The risk factors reported for cGVHD development in PTCy-haplo transplant recipients, including reduced-intensity conditioning regimens, older donor age, and PB as a graft source (23), are associated with increased alloreactive T-cell proliferation and exhaustion. T-cell-depleting antibodies such as ATG can suppress the development of cGVHD by removing early alloreactive T-cells (1). The other possible mechanism of increased cGVHD in PTCy-haplo recipients with LTV was insufficient T-cell suppression in the early-phase of transplantation. Therefore, to inhibit early T-cell expansion and prevent cGVHD in PTCy-haplo transplant recipients, additional prolonged immunosuppression after PTCy administration could be considered.

The limitations of our study include the heterogeneous patient background and small sample size. The data on T-cells after day 30 and functional assay for mediating alloreactive T-cells such as interferon-gamma and tumor necrosis factor-alfa were not collected systematically. The correlation between HLA-DR+ activated T-cells and chronic but not acute GVHD might seem intriguing, however, we are unable to throw further light on the mechanistic pathways behind this association in the absence of longitudinal data. Further prospective studies on the relationship between detailed T-cell analysis and cGVHD under LTV are warranted because the use of LTV is expanding in the clinical practice. Despite these limitations, the uniformity of transplantation grafts (PB from haploidentical relatives) and GVHD prophylaxis (high-dose Cy, then tacrolimus and MMF) in PTCy-haplo patients could be considered a strength of this study.

In conclusion, our results revealed early HLA-DR+ activated T-cell expansion in PTCy-haplo but not in MRD patients who received LTV for CMV prophylaxis. These LTV-treated PTCy-haplo recipients showed a higher incidence of cGVHD; thus, these patients might be subjected to prolonged immunosuppression to prevent cGVHD development. Further studies are warranted to validate our findings and elucidate the detailed mechanisms underlying the effects reported here.

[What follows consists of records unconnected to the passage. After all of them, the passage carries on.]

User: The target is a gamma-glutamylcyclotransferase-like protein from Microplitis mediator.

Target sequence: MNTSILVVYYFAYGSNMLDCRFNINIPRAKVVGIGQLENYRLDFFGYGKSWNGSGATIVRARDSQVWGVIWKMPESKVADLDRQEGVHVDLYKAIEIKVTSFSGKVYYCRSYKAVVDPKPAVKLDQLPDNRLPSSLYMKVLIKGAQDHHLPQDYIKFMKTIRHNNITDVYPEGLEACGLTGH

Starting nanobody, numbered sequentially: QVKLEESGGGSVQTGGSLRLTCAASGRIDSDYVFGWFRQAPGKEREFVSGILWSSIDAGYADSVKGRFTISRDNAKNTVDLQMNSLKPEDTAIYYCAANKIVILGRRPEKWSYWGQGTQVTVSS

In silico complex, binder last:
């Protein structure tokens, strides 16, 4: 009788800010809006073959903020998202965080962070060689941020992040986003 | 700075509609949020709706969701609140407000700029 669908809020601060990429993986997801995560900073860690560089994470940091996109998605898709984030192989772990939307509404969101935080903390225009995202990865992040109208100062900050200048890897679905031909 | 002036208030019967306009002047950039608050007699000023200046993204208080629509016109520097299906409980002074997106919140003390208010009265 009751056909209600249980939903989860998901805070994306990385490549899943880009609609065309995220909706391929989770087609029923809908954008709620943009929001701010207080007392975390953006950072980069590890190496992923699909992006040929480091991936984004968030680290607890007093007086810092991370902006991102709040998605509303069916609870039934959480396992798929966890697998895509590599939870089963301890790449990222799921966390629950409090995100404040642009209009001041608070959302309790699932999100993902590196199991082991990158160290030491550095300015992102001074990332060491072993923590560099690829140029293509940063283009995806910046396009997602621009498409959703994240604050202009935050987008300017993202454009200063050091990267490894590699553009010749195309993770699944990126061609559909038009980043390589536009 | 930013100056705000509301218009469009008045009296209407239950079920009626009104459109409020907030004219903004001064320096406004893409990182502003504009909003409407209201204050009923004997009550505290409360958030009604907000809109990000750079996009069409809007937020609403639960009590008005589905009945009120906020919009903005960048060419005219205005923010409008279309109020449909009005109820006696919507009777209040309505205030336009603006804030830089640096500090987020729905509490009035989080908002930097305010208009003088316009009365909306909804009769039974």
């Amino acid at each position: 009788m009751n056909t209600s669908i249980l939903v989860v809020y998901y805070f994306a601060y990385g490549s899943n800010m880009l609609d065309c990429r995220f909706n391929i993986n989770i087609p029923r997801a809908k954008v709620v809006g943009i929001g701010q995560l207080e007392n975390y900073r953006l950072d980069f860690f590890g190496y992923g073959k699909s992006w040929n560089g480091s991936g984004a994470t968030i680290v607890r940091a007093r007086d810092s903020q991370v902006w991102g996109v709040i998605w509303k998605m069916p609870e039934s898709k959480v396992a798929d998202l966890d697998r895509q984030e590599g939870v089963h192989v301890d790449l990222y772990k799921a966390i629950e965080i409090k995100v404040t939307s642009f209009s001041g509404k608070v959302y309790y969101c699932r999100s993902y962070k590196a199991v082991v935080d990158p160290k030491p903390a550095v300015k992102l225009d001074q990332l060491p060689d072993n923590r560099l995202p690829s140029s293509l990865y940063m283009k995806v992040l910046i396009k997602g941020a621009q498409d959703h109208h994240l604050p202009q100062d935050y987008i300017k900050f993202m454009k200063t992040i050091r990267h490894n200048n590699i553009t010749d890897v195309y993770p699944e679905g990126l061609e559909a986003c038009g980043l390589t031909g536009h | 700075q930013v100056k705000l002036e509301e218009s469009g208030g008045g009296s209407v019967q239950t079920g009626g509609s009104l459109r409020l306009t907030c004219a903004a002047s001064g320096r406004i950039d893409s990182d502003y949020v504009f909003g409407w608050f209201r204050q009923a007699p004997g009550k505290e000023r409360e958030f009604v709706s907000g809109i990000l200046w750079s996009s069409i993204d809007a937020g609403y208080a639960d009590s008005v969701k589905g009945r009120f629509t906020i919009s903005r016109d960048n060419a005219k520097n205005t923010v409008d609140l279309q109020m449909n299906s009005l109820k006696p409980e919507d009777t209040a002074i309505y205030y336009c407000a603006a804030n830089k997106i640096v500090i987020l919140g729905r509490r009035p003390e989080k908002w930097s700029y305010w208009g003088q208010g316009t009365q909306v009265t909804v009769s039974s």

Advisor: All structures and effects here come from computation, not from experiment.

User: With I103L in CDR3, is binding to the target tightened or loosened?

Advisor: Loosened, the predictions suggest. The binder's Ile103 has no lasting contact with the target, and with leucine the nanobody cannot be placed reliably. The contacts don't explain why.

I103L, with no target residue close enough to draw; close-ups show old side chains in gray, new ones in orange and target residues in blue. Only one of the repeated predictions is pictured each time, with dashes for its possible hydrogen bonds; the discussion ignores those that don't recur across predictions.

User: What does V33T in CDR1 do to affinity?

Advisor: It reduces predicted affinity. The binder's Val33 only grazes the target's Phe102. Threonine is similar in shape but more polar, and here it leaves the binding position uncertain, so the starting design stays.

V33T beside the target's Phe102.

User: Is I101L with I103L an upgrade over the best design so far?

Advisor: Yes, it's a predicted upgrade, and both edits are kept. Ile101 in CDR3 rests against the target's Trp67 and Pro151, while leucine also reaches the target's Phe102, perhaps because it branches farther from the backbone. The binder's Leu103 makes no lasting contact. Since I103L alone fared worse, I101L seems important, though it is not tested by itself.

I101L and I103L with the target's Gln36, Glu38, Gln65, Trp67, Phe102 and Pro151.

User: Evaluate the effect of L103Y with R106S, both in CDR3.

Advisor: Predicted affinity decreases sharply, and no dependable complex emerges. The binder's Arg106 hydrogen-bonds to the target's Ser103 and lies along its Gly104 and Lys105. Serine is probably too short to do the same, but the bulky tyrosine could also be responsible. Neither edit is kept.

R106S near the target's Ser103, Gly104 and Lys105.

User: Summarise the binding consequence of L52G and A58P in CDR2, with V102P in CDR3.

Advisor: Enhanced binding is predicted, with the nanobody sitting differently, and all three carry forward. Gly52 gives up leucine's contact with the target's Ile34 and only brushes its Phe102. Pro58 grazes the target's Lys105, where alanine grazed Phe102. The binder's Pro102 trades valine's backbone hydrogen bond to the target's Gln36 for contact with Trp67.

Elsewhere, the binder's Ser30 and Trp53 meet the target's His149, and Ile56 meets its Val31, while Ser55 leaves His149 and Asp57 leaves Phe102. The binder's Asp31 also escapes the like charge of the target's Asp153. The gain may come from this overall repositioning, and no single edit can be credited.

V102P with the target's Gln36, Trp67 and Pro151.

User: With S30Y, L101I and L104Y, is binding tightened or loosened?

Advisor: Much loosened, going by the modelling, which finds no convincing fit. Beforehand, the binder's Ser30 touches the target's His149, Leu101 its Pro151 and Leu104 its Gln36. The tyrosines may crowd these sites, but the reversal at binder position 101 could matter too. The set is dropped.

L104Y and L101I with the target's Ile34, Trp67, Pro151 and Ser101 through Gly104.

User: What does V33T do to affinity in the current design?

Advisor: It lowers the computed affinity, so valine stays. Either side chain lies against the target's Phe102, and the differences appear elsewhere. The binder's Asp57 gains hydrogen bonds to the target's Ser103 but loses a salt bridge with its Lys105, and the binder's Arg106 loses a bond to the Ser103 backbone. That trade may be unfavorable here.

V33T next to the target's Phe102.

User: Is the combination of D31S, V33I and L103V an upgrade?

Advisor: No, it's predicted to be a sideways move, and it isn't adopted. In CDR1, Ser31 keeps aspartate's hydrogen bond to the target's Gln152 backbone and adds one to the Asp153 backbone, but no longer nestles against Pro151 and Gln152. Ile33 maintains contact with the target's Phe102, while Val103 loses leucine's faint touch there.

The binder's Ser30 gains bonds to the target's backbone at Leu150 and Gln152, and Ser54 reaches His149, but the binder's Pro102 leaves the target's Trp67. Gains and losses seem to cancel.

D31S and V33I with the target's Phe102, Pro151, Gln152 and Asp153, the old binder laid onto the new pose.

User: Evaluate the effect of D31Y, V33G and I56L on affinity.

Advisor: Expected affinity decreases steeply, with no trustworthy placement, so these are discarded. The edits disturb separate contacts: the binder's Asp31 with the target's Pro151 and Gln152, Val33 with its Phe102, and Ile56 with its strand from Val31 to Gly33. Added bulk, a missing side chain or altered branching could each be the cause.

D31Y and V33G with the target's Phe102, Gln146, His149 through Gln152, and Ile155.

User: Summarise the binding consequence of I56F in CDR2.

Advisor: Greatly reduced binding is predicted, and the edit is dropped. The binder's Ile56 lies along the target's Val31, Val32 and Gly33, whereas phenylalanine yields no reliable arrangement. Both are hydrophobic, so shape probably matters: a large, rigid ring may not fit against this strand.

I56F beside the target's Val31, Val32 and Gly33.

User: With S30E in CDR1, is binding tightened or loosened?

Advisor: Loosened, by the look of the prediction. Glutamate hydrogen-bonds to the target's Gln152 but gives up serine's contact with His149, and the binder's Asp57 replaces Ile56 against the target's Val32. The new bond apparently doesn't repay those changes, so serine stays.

Data Availability Statement

The raw data supporting the conclusions of this article will be made available by the authors, without undue reservation.

Ethics Statement

This study was conducted in accordance with the Declaration of Helsinki and was approved by the ethical review board of the Kameda Medical Center. Written informed consent to participate in this study was provided by the participants’ legal guardian/next of kin.

Author Contributions

TTe conceived, designed, and initiated the study, acquired data, and wrote the manuscript. K-iM, KN, TTs, and SY participated inwriting the manuscript. TTe and KN performed statistical analyses. TTe, KN, TTs, AK, RT, DM, MT, and KM provided patient care. KM supervised the study. All authors have reviewed and approved the final manuscript and agreed to be accountable for all aspects of the work in ensuring that questions related to the accuracy or integrity of any part of the work are appropriately investigated and resolved. All authors contributed to the article and approved the submitted version.

Conflict of Interest

The authors declare that the research was conducted in the absence of any commercial or financial relationships that could be construed as a potential conflict of interest.